Adaptive Construction Solutions announced a national vocational training program – in partnership with NVIDIA – to train specialists who will build and maintain AI factories and their energy infrastructure. The shortage of skilled labor for the construction and operation of such facilities is a problem just as real as the shortage of power. The program is geared towards mass training for in-demand trade professions.
Digital Twins of Infrastructure: The New Design Standard
Meanwhile, at the conference, several major infrastructure equipment manufacturers described how they are rethinking data center design.
GE Vernova presented an approach where substations, power grids, and the AI factory's loads are simulated together – before physical construction begins. This allows them to identify potential bottlenecks in advance and mitigate risks associated with connecting to the grid.
Schneider Electric announced new validated designs compatible with the Vera Rubin architecture. The company simulates power, cooling, and control systems in a single environment, allowing operators to optimize parameters long before physical construction begins.
Vertiv focused on standardizing physical infrastructure with repeatable power and cooling modules that integrate into the overall architecture, enabling AI factories to be scaled up more quickly and with fewer risks.
The common idea behind all these announcements is the same: test everything in the digital realm first, then build. This approach reduces the cost of mistakes and accelerates the ramp-up to full operational capacity.
Why This Matters Beyond the AI Industry
The conversation around AI energy efficiency is often perceived as a purely corporate issue – a headache for the companies footing the bill for data center electricity. But in reality, the scope of the problem is much wider.

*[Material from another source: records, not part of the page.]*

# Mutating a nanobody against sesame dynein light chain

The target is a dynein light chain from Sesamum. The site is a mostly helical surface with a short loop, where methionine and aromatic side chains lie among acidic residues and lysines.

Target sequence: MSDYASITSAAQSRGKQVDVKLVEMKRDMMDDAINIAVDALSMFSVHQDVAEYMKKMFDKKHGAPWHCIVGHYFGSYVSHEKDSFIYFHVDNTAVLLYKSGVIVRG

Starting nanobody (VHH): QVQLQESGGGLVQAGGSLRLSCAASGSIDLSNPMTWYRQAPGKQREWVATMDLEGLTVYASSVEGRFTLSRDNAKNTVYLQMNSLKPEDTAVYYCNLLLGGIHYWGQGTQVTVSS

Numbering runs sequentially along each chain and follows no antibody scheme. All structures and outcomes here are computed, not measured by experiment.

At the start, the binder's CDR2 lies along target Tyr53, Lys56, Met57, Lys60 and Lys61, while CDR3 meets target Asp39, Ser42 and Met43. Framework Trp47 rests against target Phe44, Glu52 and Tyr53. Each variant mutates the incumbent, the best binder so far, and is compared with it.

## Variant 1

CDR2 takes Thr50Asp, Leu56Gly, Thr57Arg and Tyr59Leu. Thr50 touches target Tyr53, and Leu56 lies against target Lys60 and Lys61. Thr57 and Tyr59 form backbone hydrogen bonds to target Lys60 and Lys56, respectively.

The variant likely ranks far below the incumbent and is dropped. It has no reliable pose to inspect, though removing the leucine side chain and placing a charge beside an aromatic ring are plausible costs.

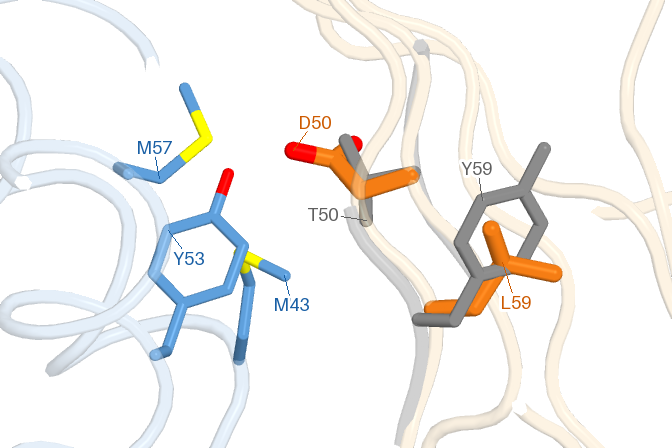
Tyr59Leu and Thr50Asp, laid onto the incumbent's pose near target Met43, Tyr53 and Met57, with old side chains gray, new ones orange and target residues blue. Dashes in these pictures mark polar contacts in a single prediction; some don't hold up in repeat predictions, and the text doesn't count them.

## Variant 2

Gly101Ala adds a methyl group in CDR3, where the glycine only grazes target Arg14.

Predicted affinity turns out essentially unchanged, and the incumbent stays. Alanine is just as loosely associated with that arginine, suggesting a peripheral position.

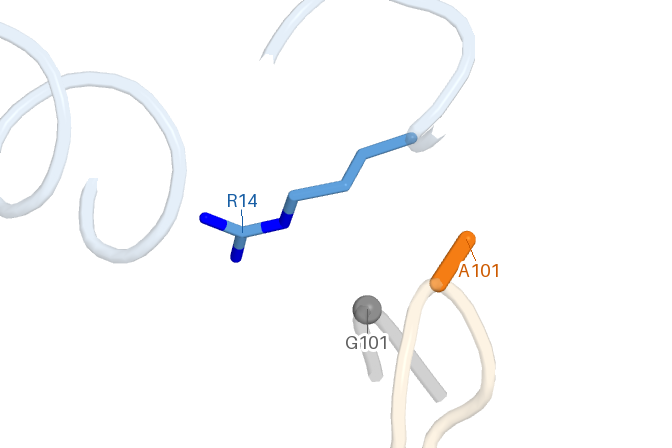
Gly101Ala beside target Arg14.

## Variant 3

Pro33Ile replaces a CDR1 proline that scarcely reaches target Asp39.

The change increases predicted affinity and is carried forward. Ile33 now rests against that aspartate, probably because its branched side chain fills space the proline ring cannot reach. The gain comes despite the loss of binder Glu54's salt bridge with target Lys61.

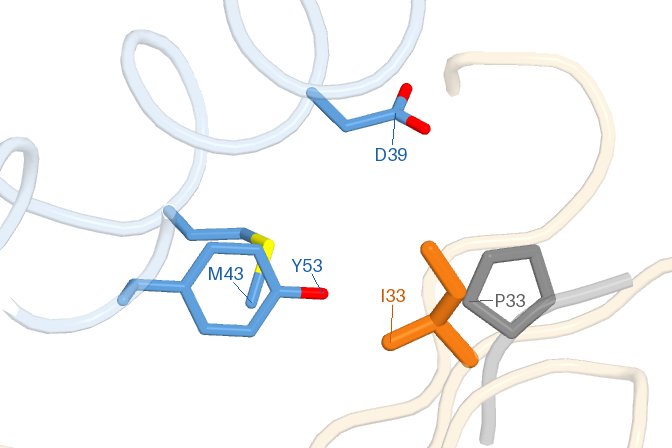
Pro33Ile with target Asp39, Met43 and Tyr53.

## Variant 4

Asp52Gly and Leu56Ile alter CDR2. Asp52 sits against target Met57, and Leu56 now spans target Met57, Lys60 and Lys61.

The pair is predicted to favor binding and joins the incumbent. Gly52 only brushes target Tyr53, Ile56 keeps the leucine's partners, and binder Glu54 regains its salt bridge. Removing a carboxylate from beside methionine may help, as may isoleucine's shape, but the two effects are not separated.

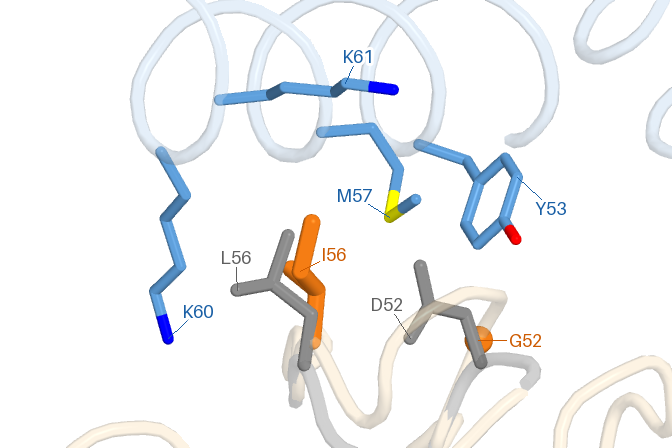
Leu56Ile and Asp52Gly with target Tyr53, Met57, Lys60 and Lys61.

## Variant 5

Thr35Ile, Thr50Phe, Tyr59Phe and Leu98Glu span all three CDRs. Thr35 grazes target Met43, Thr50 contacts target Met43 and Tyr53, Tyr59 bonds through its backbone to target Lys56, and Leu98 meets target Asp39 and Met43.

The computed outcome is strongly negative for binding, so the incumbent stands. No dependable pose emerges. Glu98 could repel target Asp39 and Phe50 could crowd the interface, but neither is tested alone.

The growth of AI workloads is putting real pressure on power grids, especially in regions where many new facilities are being built. If these facilities consume energy in an uncontrolled manner, it impacts the grid's reliability for everyone else. An approach where AI factories become “smart” grid participants – able to react flexibly to its state – has the potential to mitigate this risk.
This is not a silver bullet. The construction of new generating capacity is still essential, and it is underway – though at a slower pace than demand is growing. But the fact that major industry players have started to view the power grid not just as a background resource, but as a full-fledged part of the system to be co-designed with the computing infrastructure, marks a noticeable shift in thinking.